[Start of Attachment]

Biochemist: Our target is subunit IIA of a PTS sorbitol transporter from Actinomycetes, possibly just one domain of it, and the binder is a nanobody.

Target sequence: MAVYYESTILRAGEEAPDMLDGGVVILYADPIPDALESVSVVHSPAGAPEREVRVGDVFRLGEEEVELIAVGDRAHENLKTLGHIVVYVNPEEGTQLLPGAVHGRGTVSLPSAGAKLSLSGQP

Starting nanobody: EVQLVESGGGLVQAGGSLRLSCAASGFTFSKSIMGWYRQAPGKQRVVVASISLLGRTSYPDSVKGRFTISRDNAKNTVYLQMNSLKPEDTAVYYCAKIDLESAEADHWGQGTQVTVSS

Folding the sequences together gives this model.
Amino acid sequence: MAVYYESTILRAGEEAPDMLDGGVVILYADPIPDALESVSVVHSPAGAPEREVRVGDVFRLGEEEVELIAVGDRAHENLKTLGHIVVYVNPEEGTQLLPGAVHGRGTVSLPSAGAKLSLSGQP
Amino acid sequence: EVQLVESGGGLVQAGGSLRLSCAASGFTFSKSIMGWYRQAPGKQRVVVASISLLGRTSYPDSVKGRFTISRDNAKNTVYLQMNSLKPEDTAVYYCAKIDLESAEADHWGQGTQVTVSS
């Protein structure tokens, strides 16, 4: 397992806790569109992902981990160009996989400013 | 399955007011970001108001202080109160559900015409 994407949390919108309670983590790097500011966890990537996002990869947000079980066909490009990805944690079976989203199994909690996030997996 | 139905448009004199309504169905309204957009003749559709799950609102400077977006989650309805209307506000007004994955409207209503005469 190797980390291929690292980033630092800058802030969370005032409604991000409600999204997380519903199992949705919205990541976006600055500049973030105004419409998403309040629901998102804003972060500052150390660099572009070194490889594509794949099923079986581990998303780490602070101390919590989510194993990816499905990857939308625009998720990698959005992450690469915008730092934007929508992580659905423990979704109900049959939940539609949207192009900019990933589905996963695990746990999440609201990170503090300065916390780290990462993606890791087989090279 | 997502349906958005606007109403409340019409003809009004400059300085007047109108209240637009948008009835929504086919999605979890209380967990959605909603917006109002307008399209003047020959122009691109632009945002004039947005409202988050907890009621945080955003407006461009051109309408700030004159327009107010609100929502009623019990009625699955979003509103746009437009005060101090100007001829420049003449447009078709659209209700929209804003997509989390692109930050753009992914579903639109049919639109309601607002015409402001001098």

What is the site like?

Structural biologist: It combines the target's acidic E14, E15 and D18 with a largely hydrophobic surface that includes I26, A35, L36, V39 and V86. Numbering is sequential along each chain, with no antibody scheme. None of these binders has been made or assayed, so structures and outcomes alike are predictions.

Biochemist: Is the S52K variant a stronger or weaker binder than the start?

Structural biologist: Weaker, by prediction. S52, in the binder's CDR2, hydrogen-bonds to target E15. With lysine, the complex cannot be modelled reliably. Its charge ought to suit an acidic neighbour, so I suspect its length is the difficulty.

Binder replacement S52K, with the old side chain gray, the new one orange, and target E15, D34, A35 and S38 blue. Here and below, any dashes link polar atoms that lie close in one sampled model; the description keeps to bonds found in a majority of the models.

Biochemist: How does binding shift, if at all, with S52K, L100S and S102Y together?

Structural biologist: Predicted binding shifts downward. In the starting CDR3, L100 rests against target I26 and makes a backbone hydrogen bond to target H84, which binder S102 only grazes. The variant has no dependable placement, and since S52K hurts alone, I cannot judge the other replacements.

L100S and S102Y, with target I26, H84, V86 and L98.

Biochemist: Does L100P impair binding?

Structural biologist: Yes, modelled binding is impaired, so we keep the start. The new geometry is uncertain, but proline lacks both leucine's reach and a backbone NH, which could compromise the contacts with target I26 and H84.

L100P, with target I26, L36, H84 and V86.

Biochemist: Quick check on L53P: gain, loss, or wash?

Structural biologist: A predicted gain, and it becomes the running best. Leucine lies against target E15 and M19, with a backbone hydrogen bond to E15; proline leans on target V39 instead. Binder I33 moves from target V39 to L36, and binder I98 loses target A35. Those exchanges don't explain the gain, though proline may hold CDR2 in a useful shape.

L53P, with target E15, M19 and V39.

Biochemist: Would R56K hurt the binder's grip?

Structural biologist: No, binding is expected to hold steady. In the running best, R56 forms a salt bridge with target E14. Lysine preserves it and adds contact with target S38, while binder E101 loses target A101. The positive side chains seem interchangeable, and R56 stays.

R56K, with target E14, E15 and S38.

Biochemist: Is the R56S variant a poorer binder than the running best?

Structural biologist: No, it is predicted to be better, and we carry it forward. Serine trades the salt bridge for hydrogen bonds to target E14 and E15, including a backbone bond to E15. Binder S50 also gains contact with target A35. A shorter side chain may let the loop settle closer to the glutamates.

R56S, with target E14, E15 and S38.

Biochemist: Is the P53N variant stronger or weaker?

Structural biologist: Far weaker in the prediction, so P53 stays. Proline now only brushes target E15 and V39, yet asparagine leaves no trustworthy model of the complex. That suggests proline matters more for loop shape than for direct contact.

[End of Attachment]

Work order. Set down the complete listing once more, exactly as it appears.

Completed task.
Biochemist: Our target is subunit IIA of a PTS sorbitol transporter from Actinomycetes, possibly just one domain of it, and the binder is a nanobody.

Target sequence: MAVYYESTILRAGEEAPDMLDGGVVILYADPIPDALESVSVVHSPAGAPEREVRVGDVFRLGEEEVELIAVGDRAHENLKTLGHIVVYVNPEEGTQLLPGAVHGRGTVSLPSAGAKLSLSGQP

Starting nanobody: EVQLVESGGGLVQAGGSLRLSCAASGFTFSKSIMGWYRQAPGKQRVVVASISLLGRTSYPDSVKGRFTISRDNAKNTVYLQMNSLKPEDTAVYYCAKIDLESAEADHWGQGTQVTVSS

Folding the sequences together gives this model.
Amino acid sequence: MAVYYESTILRAGEEAPDMLDGGVVILYADPIPDALESVSVVHSPAGAPEREVRVGDVFRLGEEEVELIAVGDRAHENLKTLGHIVVYVNPEEGTQLLPGAVHGRGTVSLPSAGAKLSLSGQP
Amino acid sequence: EVQLVESGGGLVQAGGSLRLSCAASGFTFSKSIMGWYRQAPGKQRVVVASISLLGRTSYPDSVKGRFTISRDNAKNTVYLQMNSLKPEDTAVYYCAKIDLESAEADHWGQGTQVTVSS
């Protein structure tokens, strides 16, 4: 397992806790569109992902981990160009996989400013 | 399955007011970001108001202080109160559900015409 994407949390919108309670983590790097500011966890990537996002990869947000079980066909490009990805944690079976989203199994909690996030997996 | 139905448009004199309504169905309204957009003749559709799950609102400077977006989650309805209307506000007004994955409207209503005469 190797980390291929690292980033630092800058802030969370005032409604991000409600999204997380519903199992949705919205990541976006600055500049973030105004419409998403309040629901998102804003972060500052150390660099572009070194490889594509794949099923079986581990998303780490602070101390919590989510194993990816499905990857939308625009998720990698959005992450690469915008730092934007929508992580659905423990979704109900049959939940539609949207192009900019990933589905996963695990746990999440609201990170503090300065916390780290990462993606890791087989090279 | 997502349906958005606007109403409340019409003809009004400059300085007047109108209240637009948008009835929504086919999605979890209380967990959605909603917006109002307008399209003047020959122009691109632009945002004039947005409202988050907890009621945080955003407006461009051109309408700030004159327009107010609100929502009623019990009625699955979003509103746009437009005060101090100007001829420049003449447009078709659209209700929209804003997509989390692109930050753009992914579903639109049919639109309601607002015409402001001098």

What is the site like?

Structural biologist: It combines the target's acidic E14, E15 and D18 with a largely hydrophobic surface that includes I26, A35, L36, V39 and V86. Numbering is sequential along each chain, with no antibody scheme. None of these binders has been made or assayed, so structures and outcomes alike are predictions.

Biochemist: Is the S52K variant a stronger or weaker binder than the start?

Structural biologist: Weaker, by prediction. S52, in the binder's CDR2, hydrogen-bonds to target E15. With lysine, the complex cannot be modelled reliably. Its charge ought to suit an acidic neighbour, so I suspect its length is the difficulty.

Binder replacement S52K, with the old side chain gray, the new one orange, and target E15, D34, A35 and S38 blue. Here and below, any dashes link polar atoms that lie close in one sampled model; the description keeps to bonds found in a majority of the models.

Biochemist: How does binding shift, if at all, with S52K, L100S and S102Y together?

Structural biologist: Predicted binding shifts downward. In the starting CDR3, L100 rests against target I26 and makes a backbone hydrogen bond to target H84, which binder S102 only grazes. The variant has no dependable placement, and since S52K hurts alone, I cannot judge the other replacements.

L100S and S102Y, with target I26, H84, V86 and L98.

Biochemist: Does L100P impair binding?

Structural biologist: Yes, modelled binding is impaired, so we keep the start. The new geometry is uncertain, but proline lacks both leucine's reach and a backbone NH, which could compromise the contacts with target I26 and H84.

L100P, with target I26, L36, H84 and V86.

Biochemist: Quick check on L53P: gain, loss, or wash?

Structural biologist: A predicted gain, and it becomes the running best. Leucine lies against target E15 and M19, with a backbone hydrogen bond to E15; proline leans on target V39 instead. Binder I33 moves from target V39 to L36, and binder I98 loses target A35. Those exchanges don't explain the gain, though proline may hold CDR2 in a useful shape.

L53P, with target E15, M19 and V39.

Biochemist: Would R56K hurt the binder's grip?

Structural biologist: No, binding is expected to hold steady. In the running best, R56 forms a salt bridge with target E14. Lysine preserves it and adds contact with target S38, while binder E101 loses target A101. The positive side chains seem interchangeable, and R56 stays.

R56K, with target E14, E15 and S38.

Biochemist: Is the R56S variant a poorer binder than the running best?

Structural biologist: No, it is predicted to be better, and we carry it forward. Serine trades the salt bridge for hydrogen bonds to target E14 and E15, including a backbone bond to E15. Binder S50 also gains contact with target A35. A shorter side chain may let the loop settle closer to the glutamates.

R56S, with target E14, E15 and S38.

Biochemist: Is the P53N variant stronger or weaker?

Structural biologist: Far weaker in the prediction, so P53 stays. Proline now only brushes target E15 and V39, yet asparagine leaves no trustworthy model of the complex. That suggests proline matters more for loop shape than for direct contact.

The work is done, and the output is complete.